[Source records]
────

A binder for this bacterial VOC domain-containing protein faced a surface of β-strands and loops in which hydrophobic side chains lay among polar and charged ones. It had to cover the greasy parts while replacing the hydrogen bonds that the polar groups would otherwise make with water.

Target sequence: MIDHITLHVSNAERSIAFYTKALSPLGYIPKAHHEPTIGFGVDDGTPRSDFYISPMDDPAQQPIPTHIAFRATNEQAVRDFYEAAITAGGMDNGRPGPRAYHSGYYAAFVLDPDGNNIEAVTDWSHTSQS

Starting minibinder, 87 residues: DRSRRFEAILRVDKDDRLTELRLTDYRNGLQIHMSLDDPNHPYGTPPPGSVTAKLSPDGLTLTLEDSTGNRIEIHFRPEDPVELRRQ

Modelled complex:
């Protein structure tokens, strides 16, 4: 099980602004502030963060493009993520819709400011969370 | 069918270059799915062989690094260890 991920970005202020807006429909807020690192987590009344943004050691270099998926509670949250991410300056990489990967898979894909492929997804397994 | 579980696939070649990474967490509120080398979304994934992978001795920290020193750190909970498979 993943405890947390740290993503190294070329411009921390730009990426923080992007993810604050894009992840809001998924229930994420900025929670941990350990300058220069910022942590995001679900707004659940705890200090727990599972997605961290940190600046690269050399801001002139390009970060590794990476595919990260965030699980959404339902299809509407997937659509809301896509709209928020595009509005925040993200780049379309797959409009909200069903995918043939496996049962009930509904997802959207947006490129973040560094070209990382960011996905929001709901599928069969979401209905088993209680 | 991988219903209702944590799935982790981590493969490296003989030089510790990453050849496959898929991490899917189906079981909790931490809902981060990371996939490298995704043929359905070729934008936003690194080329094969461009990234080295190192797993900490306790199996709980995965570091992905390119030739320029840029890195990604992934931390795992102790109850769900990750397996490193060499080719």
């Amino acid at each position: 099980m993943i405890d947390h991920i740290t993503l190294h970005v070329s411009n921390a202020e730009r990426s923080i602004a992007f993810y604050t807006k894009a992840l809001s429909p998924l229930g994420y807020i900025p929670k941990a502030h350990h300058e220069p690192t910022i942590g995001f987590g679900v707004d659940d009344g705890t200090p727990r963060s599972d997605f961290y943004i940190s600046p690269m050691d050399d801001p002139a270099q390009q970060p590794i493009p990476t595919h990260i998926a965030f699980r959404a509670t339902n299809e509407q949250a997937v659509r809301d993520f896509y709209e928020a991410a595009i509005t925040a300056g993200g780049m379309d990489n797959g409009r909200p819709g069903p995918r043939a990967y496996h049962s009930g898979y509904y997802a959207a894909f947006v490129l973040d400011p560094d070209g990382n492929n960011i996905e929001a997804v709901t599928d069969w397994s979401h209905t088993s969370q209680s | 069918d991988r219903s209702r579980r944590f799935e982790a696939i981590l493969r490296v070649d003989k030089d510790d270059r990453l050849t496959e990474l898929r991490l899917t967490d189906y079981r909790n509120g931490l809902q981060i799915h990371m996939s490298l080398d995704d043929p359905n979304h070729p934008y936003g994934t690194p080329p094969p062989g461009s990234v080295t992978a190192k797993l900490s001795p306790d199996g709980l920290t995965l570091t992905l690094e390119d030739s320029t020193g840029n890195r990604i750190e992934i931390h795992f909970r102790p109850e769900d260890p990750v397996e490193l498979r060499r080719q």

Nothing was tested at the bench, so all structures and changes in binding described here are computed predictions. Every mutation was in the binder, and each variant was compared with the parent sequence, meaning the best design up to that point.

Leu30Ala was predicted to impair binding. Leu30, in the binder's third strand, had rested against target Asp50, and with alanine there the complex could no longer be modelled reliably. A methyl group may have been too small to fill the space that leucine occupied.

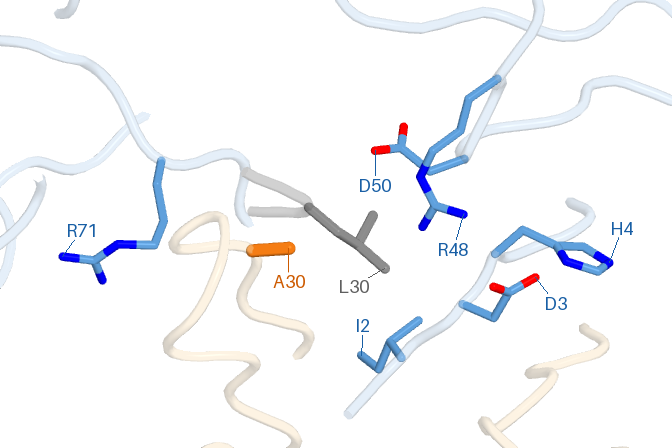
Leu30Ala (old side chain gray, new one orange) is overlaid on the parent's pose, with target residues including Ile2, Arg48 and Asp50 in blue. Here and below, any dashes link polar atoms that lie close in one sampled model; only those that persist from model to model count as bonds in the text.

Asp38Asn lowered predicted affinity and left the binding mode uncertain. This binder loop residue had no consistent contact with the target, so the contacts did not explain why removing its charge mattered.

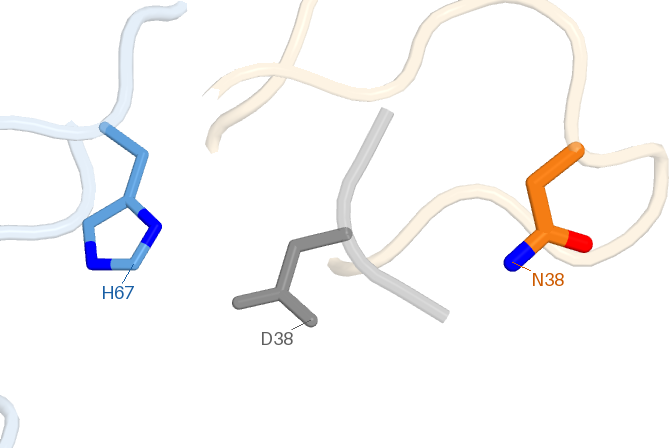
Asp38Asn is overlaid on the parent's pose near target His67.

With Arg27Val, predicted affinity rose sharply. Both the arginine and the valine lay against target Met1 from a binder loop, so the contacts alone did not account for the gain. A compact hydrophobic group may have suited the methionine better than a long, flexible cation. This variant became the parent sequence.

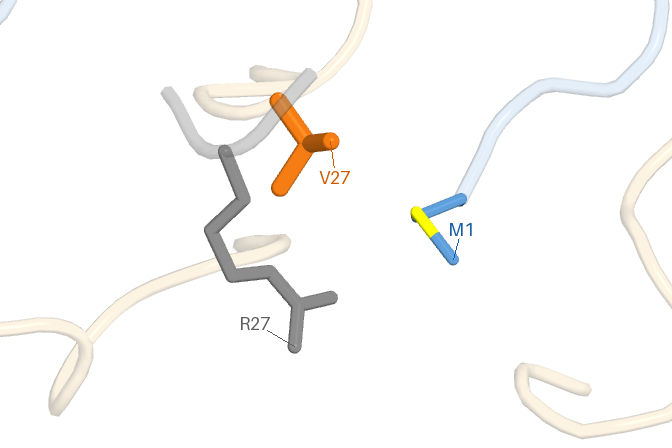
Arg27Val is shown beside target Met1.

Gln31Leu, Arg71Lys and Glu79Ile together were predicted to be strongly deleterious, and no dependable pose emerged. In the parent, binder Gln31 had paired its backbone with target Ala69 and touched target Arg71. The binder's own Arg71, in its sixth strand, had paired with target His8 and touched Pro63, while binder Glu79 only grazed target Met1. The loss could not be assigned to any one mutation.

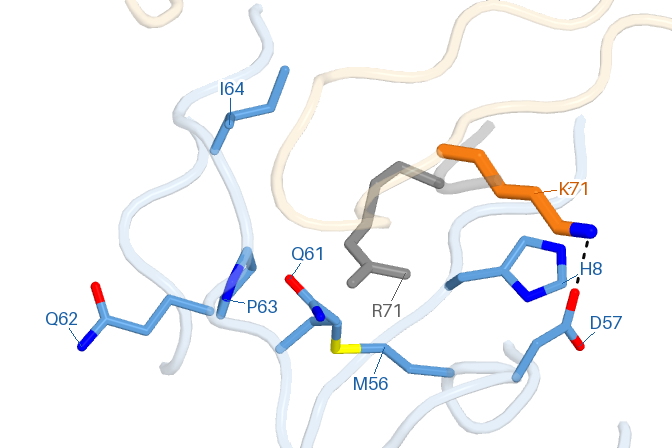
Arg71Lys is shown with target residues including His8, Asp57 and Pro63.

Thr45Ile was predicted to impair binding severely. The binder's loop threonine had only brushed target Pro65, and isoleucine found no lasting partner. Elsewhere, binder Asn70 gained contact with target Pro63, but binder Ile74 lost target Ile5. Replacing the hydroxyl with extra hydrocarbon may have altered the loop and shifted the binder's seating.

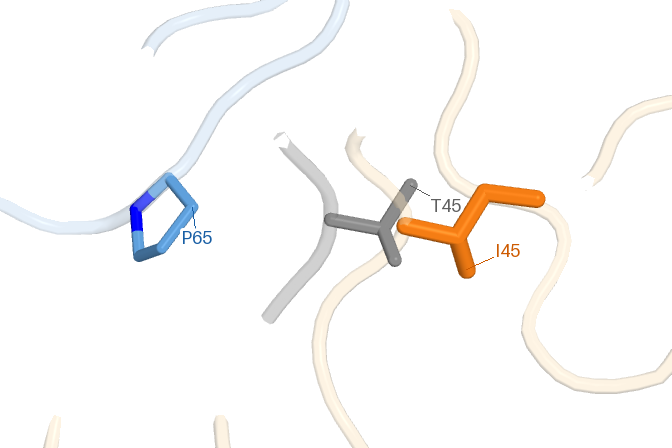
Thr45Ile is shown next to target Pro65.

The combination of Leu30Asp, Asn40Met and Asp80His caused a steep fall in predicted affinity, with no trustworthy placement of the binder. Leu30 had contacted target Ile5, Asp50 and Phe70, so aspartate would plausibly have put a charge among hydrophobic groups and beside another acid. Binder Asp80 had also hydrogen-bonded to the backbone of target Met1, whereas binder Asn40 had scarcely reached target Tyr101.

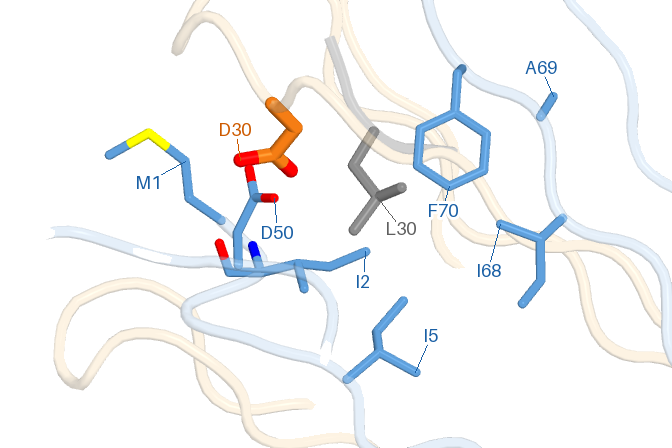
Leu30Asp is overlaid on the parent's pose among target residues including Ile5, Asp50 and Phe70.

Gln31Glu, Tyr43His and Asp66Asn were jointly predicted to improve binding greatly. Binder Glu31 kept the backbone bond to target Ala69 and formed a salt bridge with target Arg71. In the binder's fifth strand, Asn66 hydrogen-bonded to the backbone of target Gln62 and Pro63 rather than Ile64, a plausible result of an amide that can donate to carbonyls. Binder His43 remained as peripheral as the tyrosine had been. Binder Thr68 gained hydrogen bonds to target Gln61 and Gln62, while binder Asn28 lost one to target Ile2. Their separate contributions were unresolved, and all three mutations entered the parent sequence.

────

**Assignment**:
Only the lines with "against" are needed; find them in the records and copy each one.

**Response to this exercise**:
Leu30Ala was predicted to impair binding. Leu30, in the binder's third strand, had rested against target Asp50, and with alanine there the complex could no longer be modelled reliably. A methyl group may have been too small to fill the space that leucine occupied.
With Arg27Val, predicted affinity rose sharply. Both the arginine and the valine lay against target Met1 from a binder loop, so the contacts alone did not account for the gain. A compact hydrophobic group may have suited the methionine better than a long, flexible cation. This variant became the parent sequence.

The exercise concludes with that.